Data records
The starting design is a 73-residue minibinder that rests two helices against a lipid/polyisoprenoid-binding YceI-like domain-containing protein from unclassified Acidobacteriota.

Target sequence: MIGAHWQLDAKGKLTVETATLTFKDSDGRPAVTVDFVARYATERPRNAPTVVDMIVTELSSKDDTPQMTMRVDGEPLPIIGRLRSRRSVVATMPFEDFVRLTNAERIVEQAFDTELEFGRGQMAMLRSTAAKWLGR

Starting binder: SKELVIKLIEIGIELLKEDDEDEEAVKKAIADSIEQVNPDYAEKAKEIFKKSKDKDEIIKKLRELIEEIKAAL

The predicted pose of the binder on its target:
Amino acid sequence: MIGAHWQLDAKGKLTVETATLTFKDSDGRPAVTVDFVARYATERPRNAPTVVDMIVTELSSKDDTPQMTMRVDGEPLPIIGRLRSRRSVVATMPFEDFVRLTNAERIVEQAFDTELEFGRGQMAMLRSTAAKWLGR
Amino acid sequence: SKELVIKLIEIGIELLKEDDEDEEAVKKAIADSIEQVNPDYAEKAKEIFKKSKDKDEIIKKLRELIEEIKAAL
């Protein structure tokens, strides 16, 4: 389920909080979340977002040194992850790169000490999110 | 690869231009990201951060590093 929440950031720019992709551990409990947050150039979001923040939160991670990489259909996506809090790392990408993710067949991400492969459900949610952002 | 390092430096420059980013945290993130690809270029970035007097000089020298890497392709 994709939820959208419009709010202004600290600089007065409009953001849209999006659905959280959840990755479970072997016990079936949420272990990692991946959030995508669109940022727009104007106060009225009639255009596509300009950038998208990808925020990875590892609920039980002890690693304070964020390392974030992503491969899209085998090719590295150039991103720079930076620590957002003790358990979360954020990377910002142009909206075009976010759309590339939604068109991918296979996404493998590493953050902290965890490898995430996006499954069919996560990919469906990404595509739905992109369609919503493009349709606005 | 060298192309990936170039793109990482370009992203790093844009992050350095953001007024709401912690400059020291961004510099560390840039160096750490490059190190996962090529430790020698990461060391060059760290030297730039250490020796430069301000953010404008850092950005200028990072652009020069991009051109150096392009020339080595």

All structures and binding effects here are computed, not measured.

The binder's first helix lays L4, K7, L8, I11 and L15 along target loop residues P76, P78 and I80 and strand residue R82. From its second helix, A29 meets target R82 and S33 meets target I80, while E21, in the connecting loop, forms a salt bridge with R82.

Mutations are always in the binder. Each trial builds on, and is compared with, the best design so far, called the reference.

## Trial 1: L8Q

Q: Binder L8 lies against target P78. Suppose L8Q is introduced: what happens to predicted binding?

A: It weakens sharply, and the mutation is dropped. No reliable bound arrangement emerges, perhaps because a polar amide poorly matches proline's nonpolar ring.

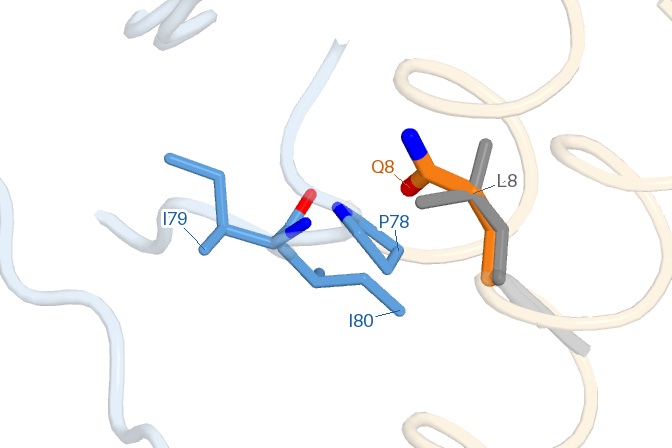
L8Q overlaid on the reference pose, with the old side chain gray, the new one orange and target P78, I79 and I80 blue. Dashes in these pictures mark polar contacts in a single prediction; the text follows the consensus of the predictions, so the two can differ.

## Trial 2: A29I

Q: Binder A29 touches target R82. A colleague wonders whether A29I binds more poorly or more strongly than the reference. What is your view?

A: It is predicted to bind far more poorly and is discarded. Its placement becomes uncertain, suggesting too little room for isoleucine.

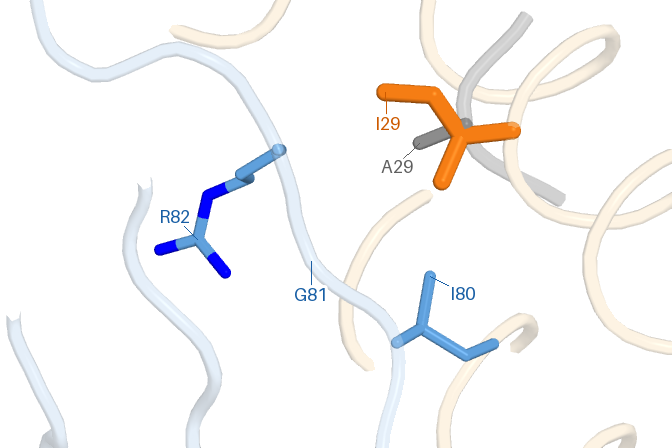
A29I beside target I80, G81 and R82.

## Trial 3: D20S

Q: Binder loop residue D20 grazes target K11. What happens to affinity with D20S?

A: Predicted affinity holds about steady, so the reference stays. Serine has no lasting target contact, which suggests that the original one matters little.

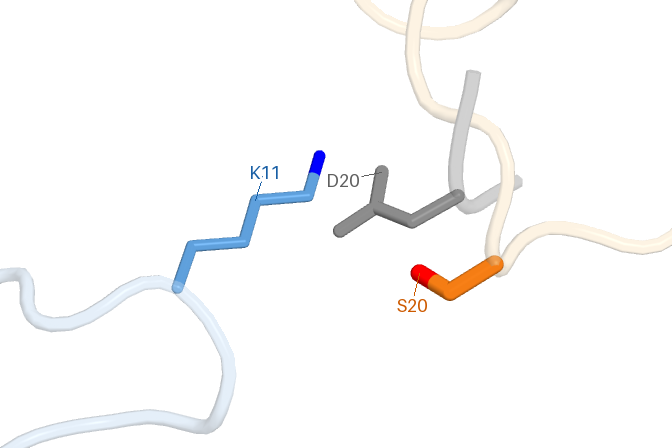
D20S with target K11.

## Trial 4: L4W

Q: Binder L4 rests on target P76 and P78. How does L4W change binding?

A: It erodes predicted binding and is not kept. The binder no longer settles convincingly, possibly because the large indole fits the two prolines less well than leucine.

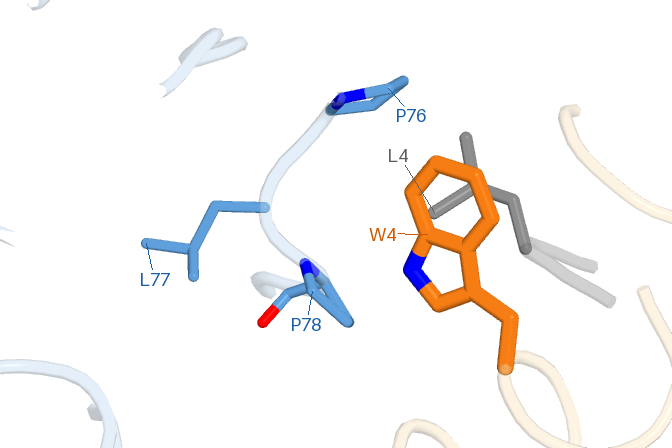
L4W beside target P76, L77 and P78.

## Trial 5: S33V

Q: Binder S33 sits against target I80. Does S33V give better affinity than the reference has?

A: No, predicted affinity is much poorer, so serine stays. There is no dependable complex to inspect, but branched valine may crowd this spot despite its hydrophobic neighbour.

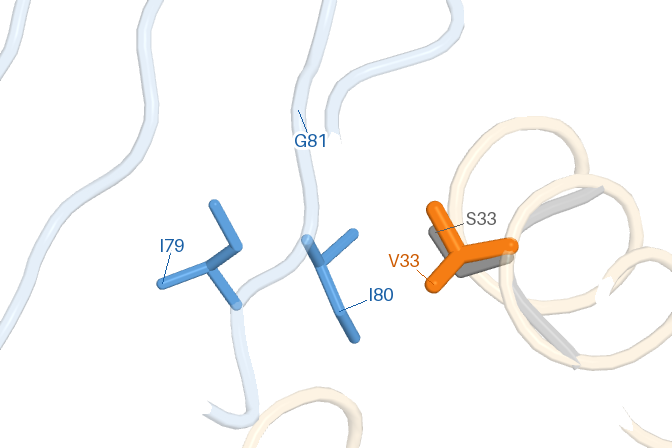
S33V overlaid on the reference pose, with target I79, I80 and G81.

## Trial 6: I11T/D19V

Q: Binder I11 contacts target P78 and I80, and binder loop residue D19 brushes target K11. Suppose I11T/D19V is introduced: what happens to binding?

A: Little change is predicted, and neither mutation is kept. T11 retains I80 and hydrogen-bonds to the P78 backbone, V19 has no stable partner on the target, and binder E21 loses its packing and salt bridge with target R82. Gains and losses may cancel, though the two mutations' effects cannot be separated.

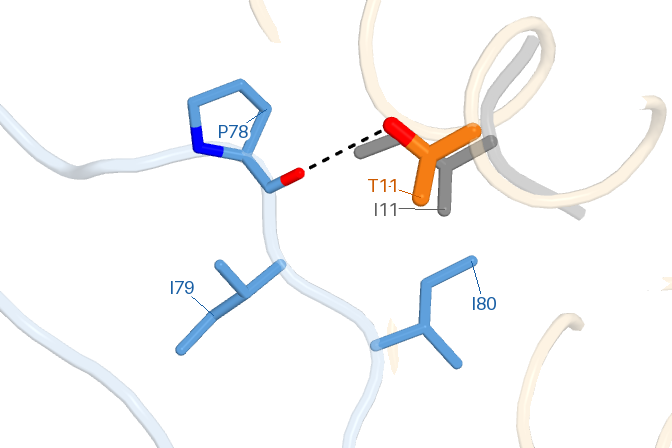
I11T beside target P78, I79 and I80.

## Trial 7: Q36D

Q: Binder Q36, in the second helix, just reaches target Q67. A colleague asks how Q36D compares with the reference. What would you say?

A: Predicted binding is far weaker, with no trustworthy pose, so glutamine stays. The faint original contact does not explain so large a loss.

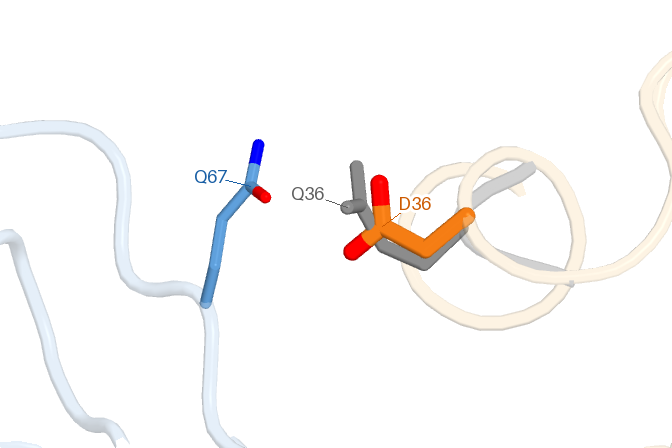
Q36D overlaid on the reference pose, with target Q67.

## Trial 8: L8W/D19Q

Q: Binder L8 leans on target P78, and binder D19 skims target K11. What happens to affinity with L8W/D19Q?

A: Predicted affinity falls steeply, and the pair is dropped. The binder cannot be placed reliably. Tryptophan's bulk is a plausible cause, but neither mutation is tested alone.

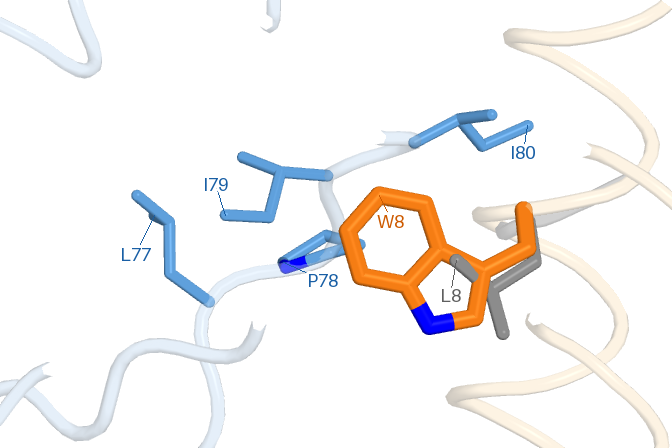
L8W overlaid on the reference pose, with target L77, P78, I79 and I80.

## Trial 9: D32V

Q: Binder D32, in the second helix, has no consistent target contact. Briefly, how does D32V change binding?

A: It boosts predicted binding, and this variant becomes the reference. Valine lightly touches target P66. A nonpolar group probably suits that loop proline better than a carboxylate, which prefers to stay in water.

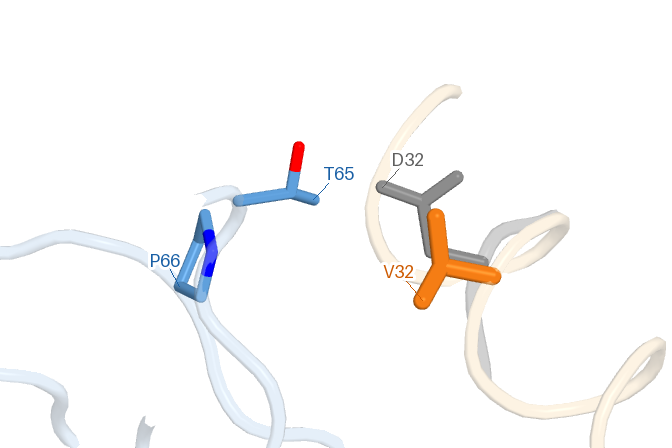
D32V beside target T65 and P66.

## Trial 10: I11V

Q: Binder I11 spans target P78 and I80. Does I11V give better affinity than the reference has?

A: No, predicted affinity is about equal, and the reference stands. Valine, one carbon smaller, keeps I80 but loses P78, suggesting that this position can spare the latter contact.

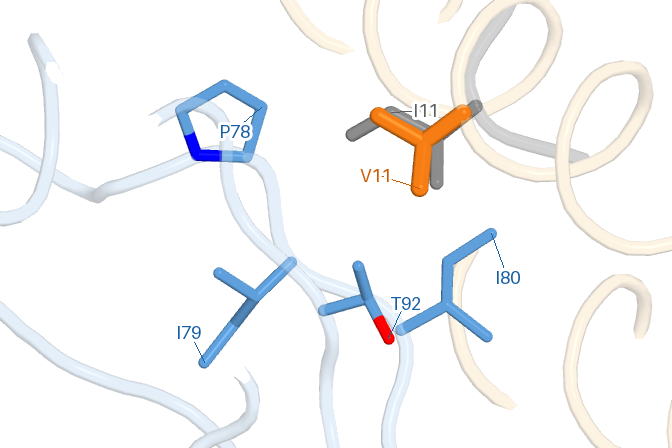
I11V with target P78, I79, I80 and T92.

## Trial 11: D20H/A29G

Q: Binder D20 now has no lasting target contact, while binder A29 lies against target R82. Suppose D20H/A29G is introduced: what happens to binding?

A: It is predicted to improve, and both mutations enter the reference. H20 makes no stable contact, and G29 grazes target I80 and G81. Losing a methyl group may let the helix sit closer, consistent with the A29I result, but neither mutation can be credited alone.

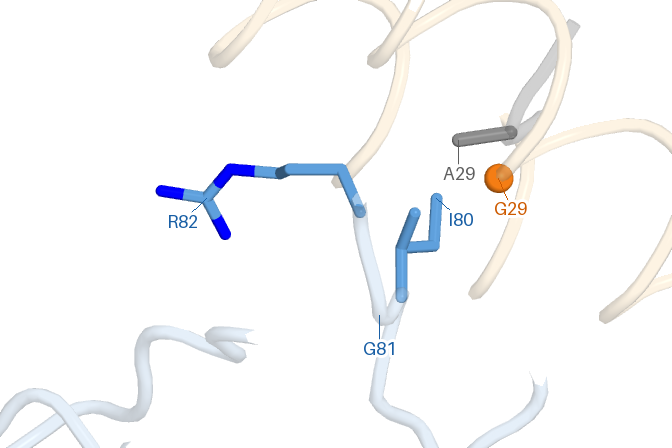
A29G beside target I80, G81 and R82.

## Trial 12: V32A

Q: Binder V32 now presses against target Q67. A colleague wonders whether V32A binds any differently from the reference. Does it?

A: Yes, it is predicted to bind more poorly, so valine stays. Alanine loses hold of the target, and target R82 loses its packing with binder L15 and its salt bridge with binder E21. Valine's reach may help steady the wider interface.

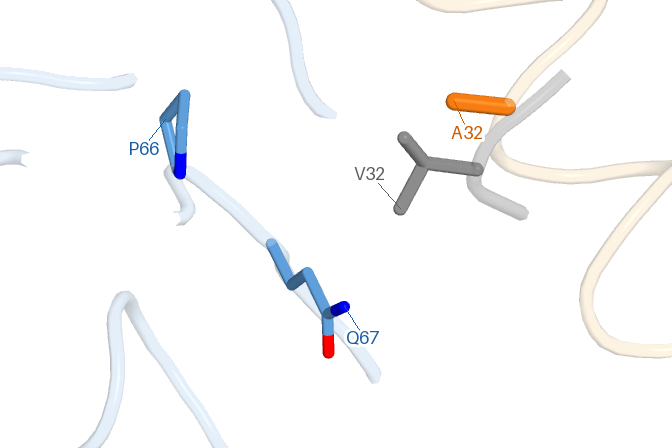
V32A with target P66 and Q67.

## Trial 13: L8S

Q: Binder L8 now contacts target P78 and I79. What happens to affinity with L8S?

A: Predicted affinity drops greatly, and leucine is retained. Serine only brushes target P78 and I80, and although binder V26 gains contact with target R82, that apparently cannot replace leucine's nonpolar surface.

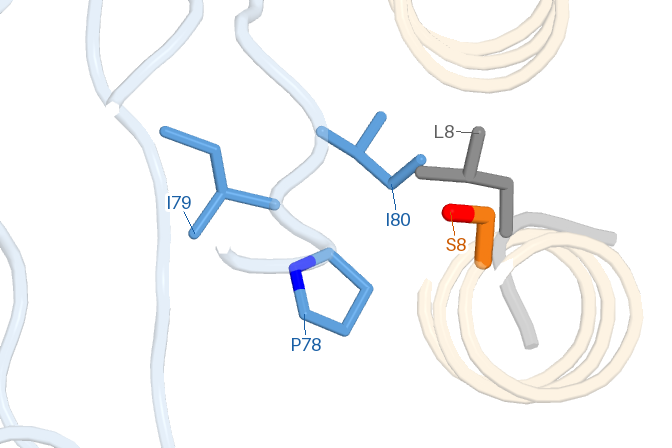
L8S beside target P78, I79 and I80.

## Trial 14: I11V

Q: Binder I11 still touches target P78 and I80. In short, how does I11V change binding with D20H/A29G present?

▶ [Task item] What are the lines above from the one with "A: No, predicted affinity is about" to the one with "## Trial 12: V32A", both included? Reproduce them exactly, without pictures.

▶ [Your response]
A: No, predicted affinity is about equal, and the reference stands. Valine, one carbon smaller, keeps I80 but loses P78, suggesting that this position can spare the latter contact.

I11V with target P78, I79, I80 and T92.

## Trial 11: D20H/A29G

Q: Binder D20 now has no lasting target contact, while binder A29 lies against target R82. Suppose D20H/A29G is introduced: what happens to binding?

A: It is predicted to improve, and both mutations enter the reference. H20 makes no stable contact, and G29 grazes target I80 and G81. Losing a methyl group may let the helix sit closer, consistent with the A29I result, but neither mutation can be credited alone.

A29G beside target I80, G81 and R82.

## Trial 12: V32A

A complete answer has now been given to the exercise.